Work item:
Below are entries. Give back exactly the lines from the one containing "Client: And valine 33 to leucine, in CDR1?" through the one containing "Client: What about threonine", inclusive, without the pictures.

** Opening Data extracts block **

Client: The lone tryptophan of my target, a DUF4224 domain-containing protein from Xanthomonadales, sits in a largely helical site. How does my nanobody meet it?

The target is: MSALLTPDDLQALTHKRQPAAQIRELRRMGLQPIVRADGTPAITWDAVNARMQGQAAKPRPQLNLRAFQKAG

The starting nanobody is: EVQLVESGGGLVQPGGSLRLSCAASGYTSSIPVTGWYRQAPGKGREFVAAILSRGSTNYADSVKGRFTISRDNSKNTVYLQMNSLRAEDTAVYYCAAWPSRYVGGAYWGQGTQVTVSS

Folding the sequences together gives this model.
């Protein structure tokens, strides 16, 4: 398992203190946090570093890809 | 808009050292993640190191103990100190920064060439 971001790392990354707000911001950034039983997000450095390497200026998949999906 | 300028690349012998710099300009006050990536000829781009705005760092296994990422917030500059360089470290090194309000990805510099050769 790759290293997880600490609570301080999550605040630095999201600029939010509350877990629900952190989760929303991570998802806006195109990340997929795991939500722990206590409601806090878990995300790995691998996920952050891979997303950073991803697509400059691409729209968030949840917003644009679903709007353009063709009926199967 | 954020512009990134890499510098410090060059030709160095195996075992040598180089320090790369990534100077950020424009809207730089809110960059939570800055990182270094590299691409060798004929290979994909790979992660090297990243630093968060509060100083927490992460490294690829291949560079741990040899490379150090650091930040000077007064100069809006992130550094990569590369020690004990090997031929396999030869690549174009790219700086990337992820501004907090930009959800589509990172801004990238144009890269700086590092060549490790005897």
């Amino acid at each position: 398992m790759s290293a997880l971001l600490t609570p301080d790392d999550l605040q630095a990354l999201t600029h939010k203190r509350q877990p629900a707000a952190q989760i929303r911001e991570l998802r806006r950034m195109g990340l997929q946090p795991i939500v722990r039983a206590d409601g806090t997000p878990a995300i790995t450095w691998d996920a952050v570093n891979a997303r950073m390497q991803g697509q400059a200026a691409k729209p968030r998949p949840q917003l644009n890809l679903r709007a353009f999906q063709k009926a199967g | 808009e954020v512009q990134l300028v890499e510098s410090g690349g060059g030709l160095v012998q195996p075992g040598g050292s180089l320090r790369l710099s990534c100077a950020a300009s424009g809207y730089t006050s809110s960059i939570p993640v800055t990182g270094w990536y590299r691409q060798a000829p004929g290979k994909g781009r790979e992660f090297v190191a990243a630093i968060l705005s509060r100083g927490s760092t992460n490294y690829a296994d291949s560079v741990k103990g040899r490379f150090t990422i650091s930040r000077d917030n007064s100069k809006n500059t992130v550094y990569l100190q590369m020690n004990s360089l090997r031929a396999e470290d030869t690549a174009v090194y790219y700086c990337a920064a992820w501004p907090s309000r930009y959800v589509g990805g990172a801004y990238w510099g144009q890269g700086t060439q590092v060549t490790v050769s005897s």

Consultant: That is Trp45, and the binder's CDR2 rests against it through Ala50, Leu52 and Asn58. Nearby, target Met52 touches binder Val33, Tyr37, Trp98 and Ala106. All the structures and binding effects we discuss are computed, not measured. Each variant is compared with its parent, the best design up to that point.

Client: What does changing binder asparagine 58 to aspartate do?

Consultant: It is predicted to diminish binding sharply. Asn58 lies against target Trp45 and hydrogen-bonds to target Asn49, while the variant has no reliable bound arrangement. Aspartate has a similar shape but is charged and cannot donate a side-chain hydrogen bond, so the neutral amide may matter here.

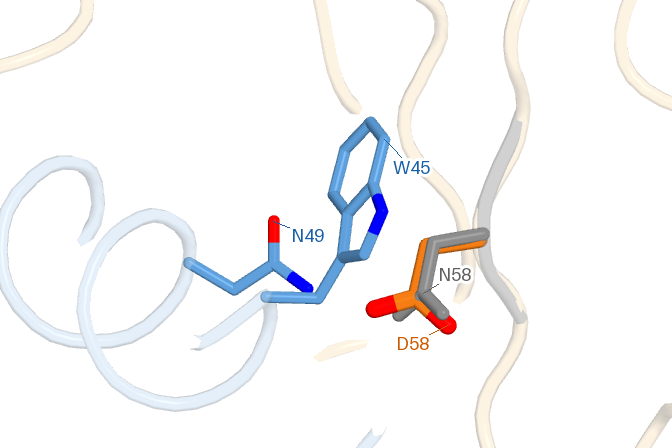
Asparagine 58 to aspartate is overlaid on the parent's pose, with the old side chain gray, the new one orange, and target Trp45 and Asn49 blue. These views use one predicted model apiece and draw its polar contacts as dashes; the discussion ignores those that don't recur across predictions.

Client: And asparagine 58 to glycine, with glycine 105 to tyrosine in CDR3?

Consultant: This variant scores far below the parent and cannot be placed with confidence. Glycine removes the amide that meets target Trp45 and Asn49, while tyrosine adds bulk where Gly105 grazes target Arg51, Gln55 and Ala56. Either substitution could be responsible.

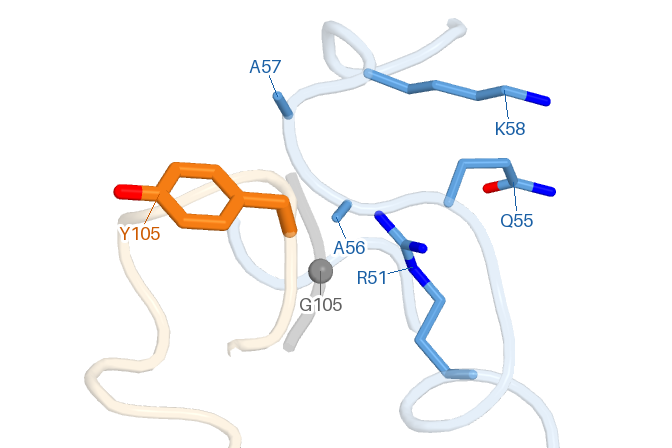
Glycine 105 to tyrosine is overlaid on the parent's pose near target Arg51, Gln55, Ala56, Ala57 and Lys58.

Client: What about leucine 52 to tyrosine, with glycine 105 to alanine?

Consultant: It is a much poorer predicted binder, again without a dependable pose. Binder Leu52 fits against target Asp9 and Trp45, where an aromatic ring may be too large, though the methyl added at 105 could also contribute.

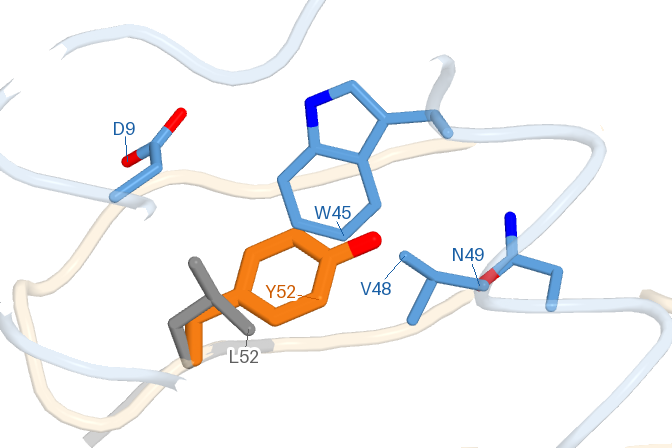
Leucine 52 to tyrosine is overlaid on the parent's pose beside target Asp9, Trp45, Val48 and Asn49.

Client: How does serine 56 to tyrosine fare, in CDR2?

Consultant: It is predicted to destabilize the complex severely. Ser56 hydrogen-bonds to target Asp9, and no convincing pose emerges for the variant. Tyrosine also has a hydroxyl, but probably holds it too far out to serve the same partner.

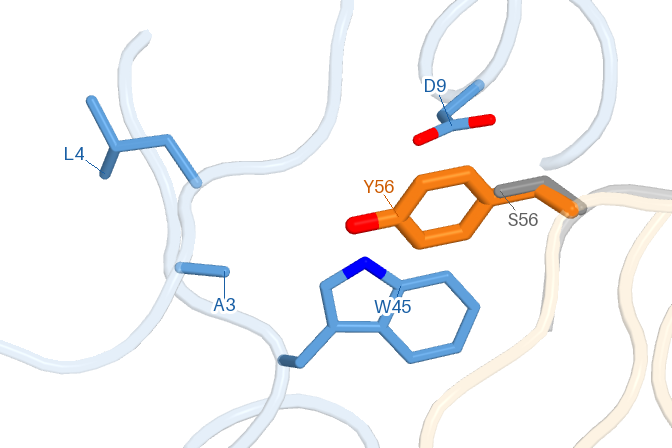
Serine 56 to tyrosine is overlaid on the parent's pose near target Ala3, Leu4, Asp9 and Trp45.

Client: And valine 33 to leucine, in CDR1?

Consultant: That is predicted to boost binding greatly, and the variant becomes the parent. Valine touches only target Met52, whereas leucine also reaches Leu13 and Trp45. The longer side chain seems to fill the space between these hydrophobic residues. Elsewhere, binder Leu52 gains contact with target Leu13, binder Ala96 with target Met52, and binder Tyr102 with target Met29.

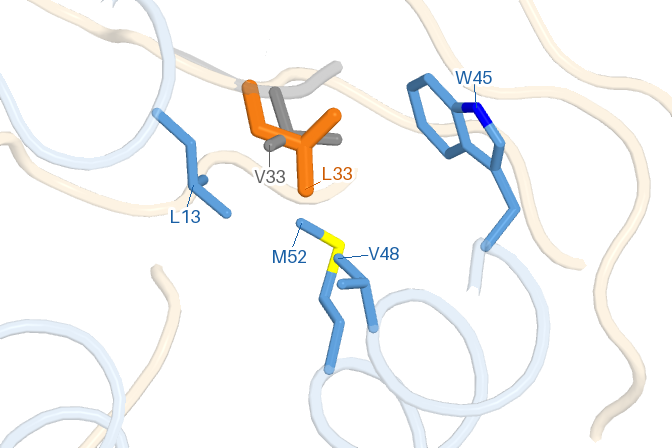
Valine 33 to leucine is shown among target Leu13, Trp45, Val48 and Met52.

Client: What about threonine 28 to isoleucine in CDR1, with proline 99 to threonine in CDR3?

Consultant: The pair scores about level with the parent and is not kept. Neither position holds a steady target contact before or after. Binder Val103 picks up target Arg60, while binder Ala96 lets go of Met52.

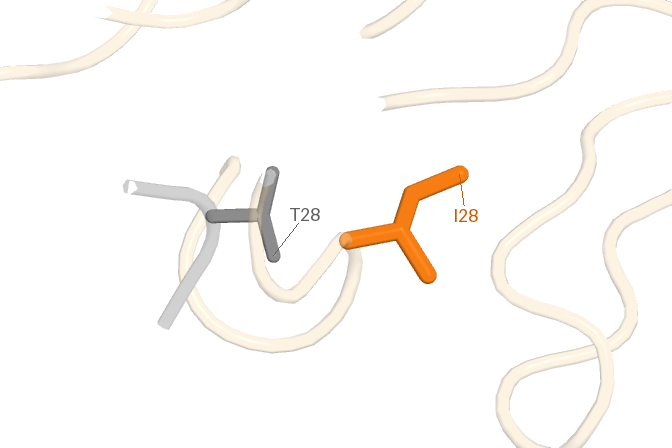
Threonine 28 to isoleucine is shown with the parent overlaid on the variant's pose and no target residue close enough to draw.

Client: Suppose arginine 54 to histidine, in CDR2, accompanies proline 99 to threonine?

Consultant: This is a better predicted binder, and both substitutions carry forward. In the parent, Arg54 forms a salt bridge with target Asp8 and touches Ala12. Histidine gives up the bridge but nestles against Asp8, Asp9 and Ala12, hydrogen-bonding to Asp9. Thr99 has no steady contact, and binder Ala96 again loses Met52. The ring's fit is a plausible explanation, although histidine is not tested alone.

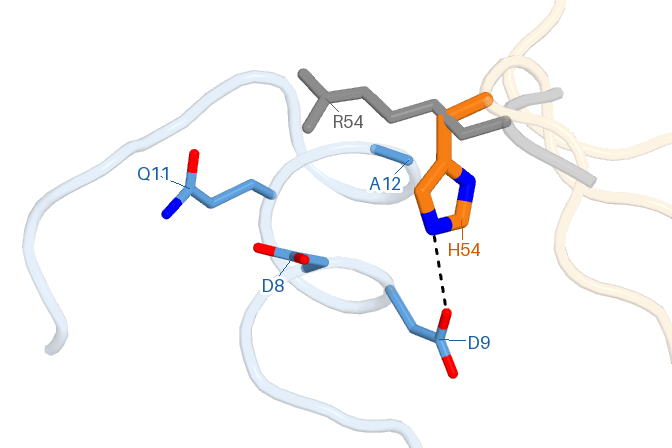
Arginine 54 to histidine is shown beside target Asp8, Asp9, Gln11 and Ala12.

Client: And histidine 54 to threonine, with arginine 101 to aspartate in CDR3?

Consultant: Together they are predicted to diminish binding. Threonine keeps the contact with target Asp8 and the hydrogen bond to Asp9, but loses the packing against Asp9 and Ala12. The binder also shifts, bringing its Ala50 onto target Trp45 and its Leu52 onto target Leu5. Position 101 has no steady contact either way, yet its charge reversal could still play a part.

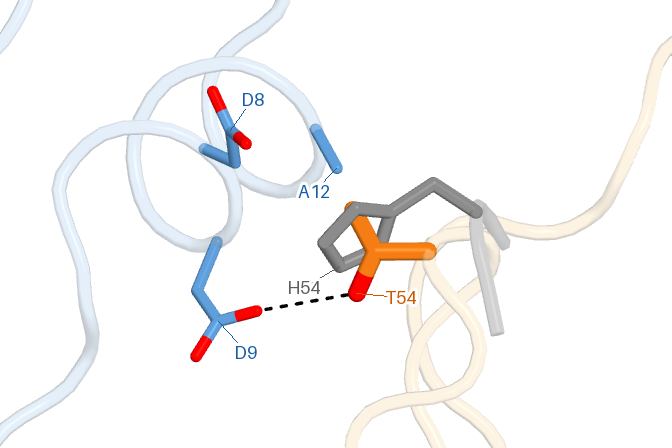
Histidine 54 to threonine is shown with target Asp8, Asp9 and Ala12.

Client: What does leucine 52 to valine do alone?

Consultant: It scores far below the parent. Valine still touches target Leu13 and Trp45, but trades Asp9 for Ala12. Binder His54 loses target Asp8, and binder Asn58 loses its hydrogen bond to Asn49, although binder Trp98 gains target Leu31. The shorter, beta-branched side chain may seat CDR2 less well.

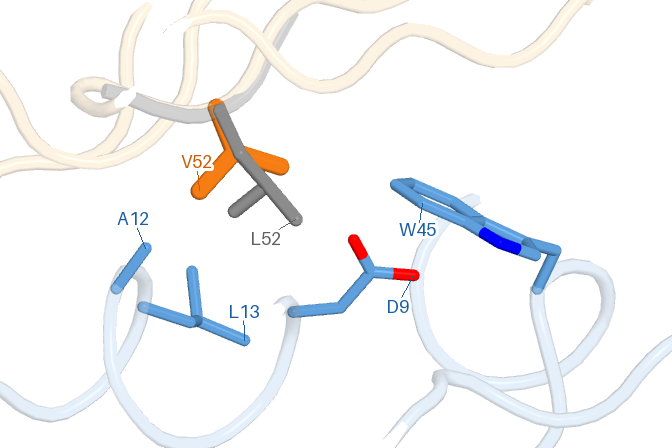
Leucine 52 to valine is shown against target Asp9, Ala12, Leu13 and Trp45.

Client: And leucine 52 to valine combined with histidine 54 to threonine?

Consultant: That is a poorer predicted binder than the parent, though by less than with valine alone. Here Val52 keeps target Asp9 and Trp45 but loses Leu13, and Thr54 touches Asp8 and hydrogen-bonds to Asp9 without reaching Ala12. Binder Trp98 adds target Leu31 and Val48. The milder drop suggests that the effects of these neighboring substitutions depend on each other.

** Closing Data extracts block **

Result:
Client: And valine 33 to leucine, in CDR1?

Consultant: That is predicted to boost binding greatly, and the variant becomes the parent. Valine touches only target Met52, whereas leucine also reaches Leu13 and Trp45. The longer side chain seems to fill the space between these hydrophobic residues. Elsewhere, binder Leu52 gains contact with target Leu13, binder Ala96 with target Met52, and binder Tyr102 with target Met29.

Valine 33 to leucine is shown among target Leu13, Trp45, Val48 and Met52.

Client: What about threonine 28 to isoleucine in CDR1, with proline 99 to threonine in CDR3?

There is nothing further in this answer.